Why Daylight Saving Time Helps Renewable Energy
Recently, the National Renewable Energy Laboratory (NREL) released its Western Wind and Solar Integration Study, and project manager Debra Lew gave a lecture on the study at Stanford. The goal was to model whether supplying 35 percent of power through renewable wind and solar sources would be viable for the power system supporting Arizona, Colorado, Nevada, New Mexico and Wyoming. The study explains that this is feasible with enough cooperation and crosstalk between these (traditionally very independent) regions. However, Lew stressed in her talk at Stanford that with an energy portfolio that was increasingly heavy in renewable energy sources, power generation would be more unreliable and subject to variations in local weather. Accurate forecasting of energy generation was necessary, and reducing peaks in energy demand would help balance the dips and spikes in renewable energy production. (Demand for electricity tends to peak when you have extremely hot summer days that prompt AC usage when the sun is high in the sky, while wind farms tend to be less productive at midday, and solar shuts down at night.) As we can see below, midsummer generation-to-load is much more stable than in April. This is wide fluctuation in load is due to more weather variability in the spring months:
From the National Renewable Energy Laboratory WWSI study. This is a model of balancing variable generation against net load (blue line at bottom). The case is much simpler in July than in April.

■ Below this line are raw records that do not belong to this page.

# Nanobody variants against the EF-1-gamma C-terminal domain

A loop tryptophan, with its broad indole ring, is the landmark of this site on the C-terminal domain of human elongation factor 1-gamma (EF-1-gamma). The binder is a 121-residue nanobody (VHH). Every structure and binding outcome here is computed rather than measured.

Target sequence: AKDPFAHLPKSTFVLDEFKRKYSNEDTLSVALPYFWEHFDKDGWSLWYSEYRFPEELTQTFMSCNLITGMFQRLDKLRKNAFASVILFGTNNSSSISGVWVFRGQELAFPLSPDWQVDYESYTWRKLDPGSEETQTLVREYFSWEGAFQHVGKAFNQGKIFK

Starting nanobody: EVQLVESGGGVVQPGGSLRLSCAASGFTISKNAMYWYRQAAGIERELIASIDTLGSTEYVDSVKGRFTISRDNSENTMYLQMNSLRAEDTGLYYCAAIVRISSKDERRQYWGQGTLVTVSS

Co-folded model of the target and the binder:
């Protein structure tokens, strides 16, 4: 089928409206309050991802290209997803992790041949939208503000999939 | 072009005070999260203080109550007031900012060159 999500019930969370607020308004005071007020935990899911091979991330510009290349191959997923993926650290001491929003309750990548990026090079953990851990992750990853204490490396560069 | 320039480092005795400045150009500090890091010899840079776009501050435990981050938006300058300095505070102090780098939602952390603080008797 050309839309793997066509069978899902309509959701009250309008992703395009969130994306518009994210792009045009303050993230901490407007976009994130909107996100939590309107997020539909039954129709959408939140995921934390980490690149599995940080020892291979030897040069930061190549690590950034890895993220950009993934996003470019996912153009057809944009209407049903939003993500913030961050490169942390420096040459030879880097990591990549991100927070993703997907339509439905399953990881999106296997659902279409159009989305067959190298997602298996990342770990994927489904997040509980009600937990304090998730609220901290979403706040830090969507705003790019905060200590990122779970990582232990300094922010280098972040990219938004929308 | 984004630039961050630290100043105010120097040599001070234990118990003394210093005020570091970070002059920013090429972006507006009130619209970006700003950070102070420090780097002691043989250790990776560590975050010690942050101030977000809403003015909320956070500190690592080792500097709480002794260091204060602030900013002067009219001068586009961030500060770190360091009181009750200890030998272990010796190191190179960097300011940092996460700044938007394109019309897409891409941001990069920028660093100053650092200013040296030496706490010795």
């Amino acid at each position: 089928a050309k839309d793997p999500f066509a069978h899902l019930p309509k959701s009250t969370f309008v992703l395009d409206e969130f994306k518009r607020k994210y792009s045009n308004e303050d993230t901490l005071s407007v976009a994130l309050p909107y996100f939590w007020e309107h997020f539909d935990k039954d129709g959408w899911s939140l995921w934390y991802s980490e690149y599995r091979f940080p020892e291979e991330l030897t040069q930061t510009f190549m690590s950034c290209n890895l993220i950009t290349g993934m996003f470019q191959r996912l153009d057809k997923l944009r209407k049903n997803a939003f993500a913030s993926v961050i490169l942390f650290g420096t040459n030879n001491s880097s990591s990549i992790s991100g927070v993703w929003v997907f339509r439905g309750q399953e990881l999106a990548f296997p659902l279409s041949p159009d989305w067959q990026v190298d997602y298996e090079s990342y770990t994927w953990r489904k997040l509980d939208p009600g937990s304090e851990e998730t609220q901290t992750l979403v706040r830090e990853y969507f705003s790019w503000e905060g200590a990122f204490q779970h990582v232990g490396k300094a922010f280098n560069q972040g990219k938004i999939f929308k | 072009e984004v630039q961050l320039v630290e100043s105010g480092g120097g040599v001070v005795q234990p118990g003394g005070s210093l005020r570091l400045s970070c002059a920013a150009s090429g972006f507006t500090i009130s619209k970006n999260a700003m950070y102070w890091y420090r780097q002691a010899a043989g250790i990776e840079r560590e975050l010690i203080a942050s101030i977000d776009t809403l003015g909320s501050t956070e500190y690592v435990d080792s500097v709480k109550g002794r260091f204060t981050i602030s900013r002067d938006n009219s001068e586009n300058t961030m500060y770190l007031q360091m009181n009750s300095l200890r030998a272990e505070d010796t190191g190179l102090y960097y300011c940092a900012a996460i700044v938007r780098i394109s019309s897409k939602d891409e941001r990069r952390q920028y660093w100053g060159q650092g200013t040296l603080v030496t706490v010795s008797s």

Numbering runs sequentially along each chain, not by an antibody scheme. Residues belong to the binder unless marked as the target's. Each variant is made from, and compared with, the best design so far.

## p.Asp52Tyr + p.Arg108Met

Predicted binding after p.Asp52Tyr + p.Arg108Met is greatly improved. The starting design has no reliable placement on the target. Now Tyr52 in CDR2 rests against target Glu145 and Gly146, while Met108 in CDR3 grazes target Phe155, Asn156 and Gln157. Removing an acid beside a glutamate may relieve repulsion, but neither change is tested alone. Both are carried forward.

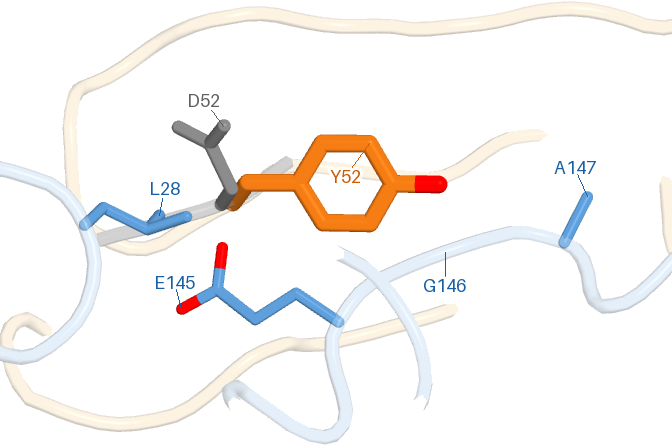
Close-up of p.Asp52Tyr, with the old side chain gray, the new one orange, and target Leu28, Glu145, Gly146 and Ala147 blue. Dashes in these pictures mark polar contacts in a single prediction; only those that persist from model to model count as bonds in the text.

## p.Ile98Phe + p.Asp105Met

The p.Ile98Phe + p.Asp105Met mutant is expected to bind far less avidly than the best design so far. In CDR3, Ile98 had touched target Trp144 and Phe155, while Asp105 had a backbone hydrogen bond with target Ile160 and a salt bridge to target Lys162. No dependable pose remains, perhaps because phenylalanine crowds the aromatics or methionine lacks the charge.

If we remember the CEC's modeling, our existing daylight saving time model reduces the peak load at precisely the times that are most variable as the power grid is supplied by renewable energy sources. This effect is even more pronounced in the Winter DST model.
So what does all this mean? By keeping our schedules in sync with the daylight hours, we may not be saving total energy. However, we are keeping additional stress off the power grid at key times, and distributing our energy use more evenly throughout the day and the seasons. Already, that means we don’t have to build as many power plants as we would need otherwise. And the effect will become even more as more renewable sources are added into our energy portfolios. So yes, our current DST practice is limited in its benefits. But it is potentially crucial for the future of renewable energy, especially if we shift to a year-round, "winter," DST model. That would not only significantly reduce the stress on our energy grid during peak hours, but also spare us the hassle and stress of twice-yearly clock-changes.
Nik Sawe, '07, is a PhD student in the Emmett Interdisciplinary Program in Environment and Resources.